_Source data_
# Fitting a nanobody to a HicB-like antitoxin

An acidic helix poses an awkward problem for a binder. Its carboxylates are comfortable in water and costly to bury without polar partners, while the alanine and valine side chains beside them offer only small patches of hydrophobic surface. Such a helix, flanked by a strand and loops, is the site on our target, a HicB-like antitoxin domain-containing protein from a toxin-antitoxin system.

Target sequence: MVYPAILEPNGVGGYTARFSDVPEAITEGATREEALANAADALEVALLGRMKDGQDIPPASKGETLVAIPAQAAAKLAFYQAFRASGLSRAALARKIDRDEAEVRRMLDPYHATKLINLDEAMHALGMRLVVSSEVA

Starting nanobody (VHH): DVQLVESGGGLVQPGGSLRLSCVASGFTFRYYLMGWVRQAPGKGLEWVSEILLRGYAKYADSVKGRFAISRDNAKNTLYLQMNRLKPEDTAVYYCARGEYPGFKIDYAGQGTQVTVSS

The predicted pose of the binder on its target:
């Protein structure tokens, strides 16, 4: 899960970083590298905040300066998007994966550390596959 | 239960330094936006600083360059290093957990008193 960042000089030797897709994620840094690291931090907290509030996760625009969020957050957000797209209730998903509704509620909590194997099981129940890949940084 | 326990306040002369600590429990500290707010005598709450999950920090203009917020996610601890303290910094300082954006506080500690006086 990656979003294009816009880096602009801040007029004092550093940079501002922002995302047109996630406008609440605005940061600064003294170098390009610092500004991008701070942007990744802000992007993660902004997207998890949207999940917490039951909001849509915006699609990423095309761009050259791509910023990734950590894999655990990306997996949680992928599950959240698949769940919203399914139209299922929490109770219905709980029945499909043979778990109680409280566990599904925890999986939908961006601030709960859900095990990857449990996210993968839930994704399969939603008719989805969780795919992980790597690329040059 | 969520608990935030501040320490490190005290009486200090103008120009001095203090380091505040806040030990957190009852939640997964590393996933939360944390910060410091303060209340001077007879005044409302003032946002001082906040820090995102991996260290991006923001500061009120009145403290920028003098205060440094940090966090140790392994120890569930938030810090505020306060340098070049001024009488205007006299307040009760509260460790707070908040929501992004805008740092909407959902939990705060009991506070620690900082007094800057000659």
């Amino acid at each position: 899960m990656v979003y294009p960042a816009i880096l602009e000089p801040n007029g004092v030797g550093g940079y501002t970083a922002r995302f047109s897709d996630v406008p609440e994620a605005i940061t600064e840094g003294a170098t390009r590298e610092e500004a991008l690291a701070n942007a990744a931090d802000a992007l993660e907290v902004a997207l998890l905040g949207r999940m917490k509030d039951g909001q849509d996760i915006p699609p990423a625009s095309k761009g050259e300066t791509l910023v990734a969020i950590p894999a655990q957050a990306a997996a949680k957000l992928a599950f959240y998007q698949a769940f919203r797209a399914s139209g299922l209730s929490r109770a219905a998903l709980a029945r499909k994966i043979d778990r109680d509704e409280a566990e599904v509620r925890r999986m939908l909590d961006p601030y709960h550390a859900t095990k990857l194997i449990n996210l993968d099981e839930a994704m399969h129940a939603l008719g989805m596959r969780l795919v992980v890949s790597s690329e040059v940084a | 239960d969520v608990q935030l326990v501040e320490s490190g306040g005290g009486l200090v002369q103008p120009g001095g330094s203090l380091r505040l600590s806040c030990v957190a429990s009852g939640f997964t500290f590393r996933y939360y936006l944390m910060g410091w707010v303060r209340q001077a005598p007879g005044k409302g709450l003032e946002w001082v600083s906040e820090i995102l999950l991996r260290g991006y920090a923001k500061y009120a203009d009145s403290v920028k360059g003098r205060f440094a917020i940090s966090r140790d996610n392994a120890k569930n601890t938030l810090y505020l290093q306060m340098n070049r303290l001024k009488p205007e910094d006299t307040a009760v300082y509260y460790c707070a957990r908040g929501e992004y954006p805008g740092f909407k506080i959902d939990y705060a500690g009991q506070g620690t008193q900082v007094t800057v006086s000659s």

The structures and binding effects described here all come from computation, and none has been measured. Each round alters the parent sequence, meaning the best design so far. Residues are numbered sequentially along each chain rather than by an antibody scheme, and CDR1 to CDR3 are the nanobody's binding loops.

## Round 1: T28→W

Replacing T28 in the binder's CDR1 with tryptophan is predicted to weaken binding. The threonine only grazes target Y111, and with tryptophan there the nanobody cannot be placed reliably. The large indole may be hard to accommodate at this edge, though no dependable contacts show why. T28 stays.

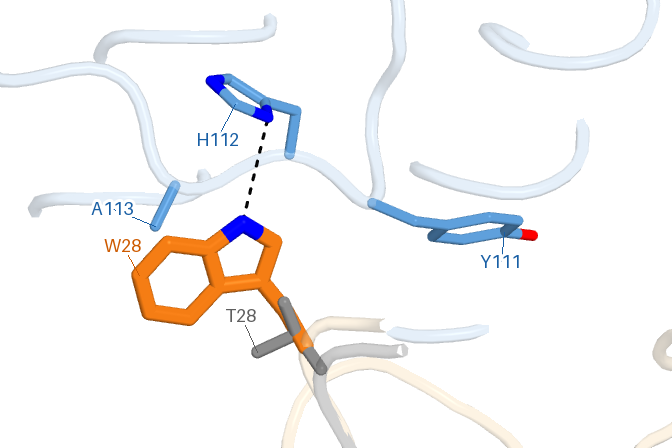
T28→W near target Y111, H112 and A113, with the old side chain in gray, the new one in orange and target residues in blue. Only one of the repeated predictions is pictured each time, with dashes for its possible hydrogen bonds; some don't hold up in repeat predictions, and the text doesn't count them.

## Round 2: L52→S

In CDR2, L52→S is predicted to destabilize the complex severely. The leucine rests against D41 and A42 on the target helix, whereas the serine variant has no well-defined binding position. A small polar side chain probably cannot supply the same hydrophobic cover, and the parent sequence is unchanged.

_Directions for this task_
Please return the lines above exactly, with the pictures omitted.

_Result of the task_
# Fitting a nanobody to a HicB-like antitoxin

An acidic helix poses an awkward problem for a binder. Its carboxylates are comfortable in water and costly to bury without polar partners, while the alanine and valine side chains beside them offer only small patches of hydrophobic surface. Such a helix, flanked by a strand and loops, is the site on our target, a HicB-like antitoxin domain-containing protein from a toxin-antitoxin system.

Target sequence: MVYPAILEPNGVGGYTARFSDVPEAITEGATREEALANAADALEVALLGRMKDGQDIPPASKGETLVAIPAQAAAKLAFYQAFRASGLSRAALARKIDRDEAEVRRMLDPYHATKLINLDEAMHALGMRLVVSSEVA

Starting nanobody (VHH): DVQLVESGGGLVQPGGSLRLSCVASGFTFRYYLMGWVRQAPGKGLEWVSEILLRGYAKYADSVKGRFAISRDNAKNTLYLQMNRLKPEDTAVYYCARGEYPGFKIDYAGQGTQVTVSS

The predicted pose of the binder on its target:
């Protein structure tokens, strides 16, 4: 899960970083590298905040300066998007994966550390596959 | 239960330094936006600083360059290093957990008193 960042000089030797897709994620840094690291931090907290509030996760625009969020957050957000797209209730998903509704509620909590194997099981129940890949940084 | 326990306040002369600590429990500290707010005598709450999950920090203009917020996610601890303290910094300082954006506080500690006086 990656979003294009816009880096602009801040007029004092550093940079501002922002995302047109996630406008609440605005940061600064003294170098390009610092500004991008701070942007990744802000992007993660902004997207998890949207999940917490039951909001849509915006699609990423095309761009050259791509910023990734950590894999655990990306997996949680992928599950959240698949769940919203399914139209299922929490109770219905709980029945499909043979778990109680409280566990599904925890999986939908961006601030709960859900095990990857449990996210993968839930994704399969939603008719989805969780795919992980790597690329040059 | 969520608990935030501040320490490190005290009486200090103008120009001095203090380091505040806040030990957190009852939640997964590393996933939360944390910060410091303060209340001077007879005044409302003032946002001082906040820090995102991996260290991006923001500061009120009145403290920028003098205060440094940090966090140790392994120890569930938030810090505020306060340098070049001024009488205007006299307040009760509260460790707070908040929501992004805008740092909407959902939990705060009991506070620690900082007094800057000659």
């Amino acid at each position: 899960m990656v979003y294009p960042a816009i880096l602009e000089p801040n007029g004092v030797g550093g940079y501002t970083a922002r995302f047109s897709d996630v406008p609440e994620a605005i940061t600064e840094g003294a170098t390009r590298e610092e500004a991008l690291a701070n942007a990744a931090d802000a992007l993660e907290v902004a997207l998890l905040g949207r999940m917490k509030d039951g909001q849509d996760i915006p699609p990423a625009s095309k761009g050259e300066t791509l910023v990734a969020i950590p894999a655990q957050a990306a997996a949680k957000l992928a599950f959240y998007q698949a769940f919203r797209a399914s139209g299922l209730s929490r109770a219905a998903l709980a029945r499909k994966i043979d778990r109680d509704e409280a566990e599904v509620r925890r999986m939908l909590d961006p601030y709960h550390a859900t095990k990857l194997i449990n996210l993968d099981e839930a994704m399969h129940a939603l008719g989805m596959r969780l795919v992980v890949s790597s690329e040059v940084a | 239960d969520v608990q935030l326990v501040e320490s490190g306040g005290g009486l200090v002369q103008p120009g001095g330094s203090l380091r505040l600590s806040c030990v957190a429990s009852g939640f997964t500290f590393r996933y939360y936006l944390m910060g410091w707010v303060r209340q001077a005598p007879g005044k409302g709450l003032e946002w001082v600083s906040e820090i995102l999950l991996r260290g991006y920090a923001k500061y009120a203009d009145s403290v920028k360059g003098r205060f440094a917020i940090s966090r140790d996610n392994a120890k569930n601890t938030l810090y505020l290093q306060m340098n070049r303290l001024k009488p205007e910094d006299t307040a009760v300082y509260y460790c707070a957990r908040g929501e992004y954006p805008g740092f909407k506080i959902d939990y705060a500690g009991q506070g620690t008193q900082v007094t800057v006086s000659s």

The structures and binding effects described here all come from computation, and none has been measured. Each round alters the parent sequence, meaning the best design so far. Residues are numbered sequentially along each chain rather than by an antibody scheme, and CDR1 to CDR3 are the nanobody's binding loops.

## Round 1: T28→W

Replacing T28 in the binder's CDR1 with tryptophan is predicted to weaken binding. The threonine only grazes target Y111, and with tryptophan there the nanobody cannot be placed reliably. The large indole may be hard to accommodate at this edge, though no dependable contacts show why. T28 stays.

T28→W near target Y111, H112 and A113, with the old side chain in gray, the new one in orange and target residues in blue. Only one of the repeated predictions is pictured each time, with dashes for its possible hydrogen bonds; some don't hold up in repeat predictions, and the text doesn't count them.

## Round 2: L52→S

In CDR2, L52→S is predicted to destabilize the complex severely. The leucine rests against D41 and A42 on the target helix, whereas the serine variant has no well-defined binding position. A small polar side chain probably cannot supply the same hydrophobic cover, and the parent sequence is unchanged.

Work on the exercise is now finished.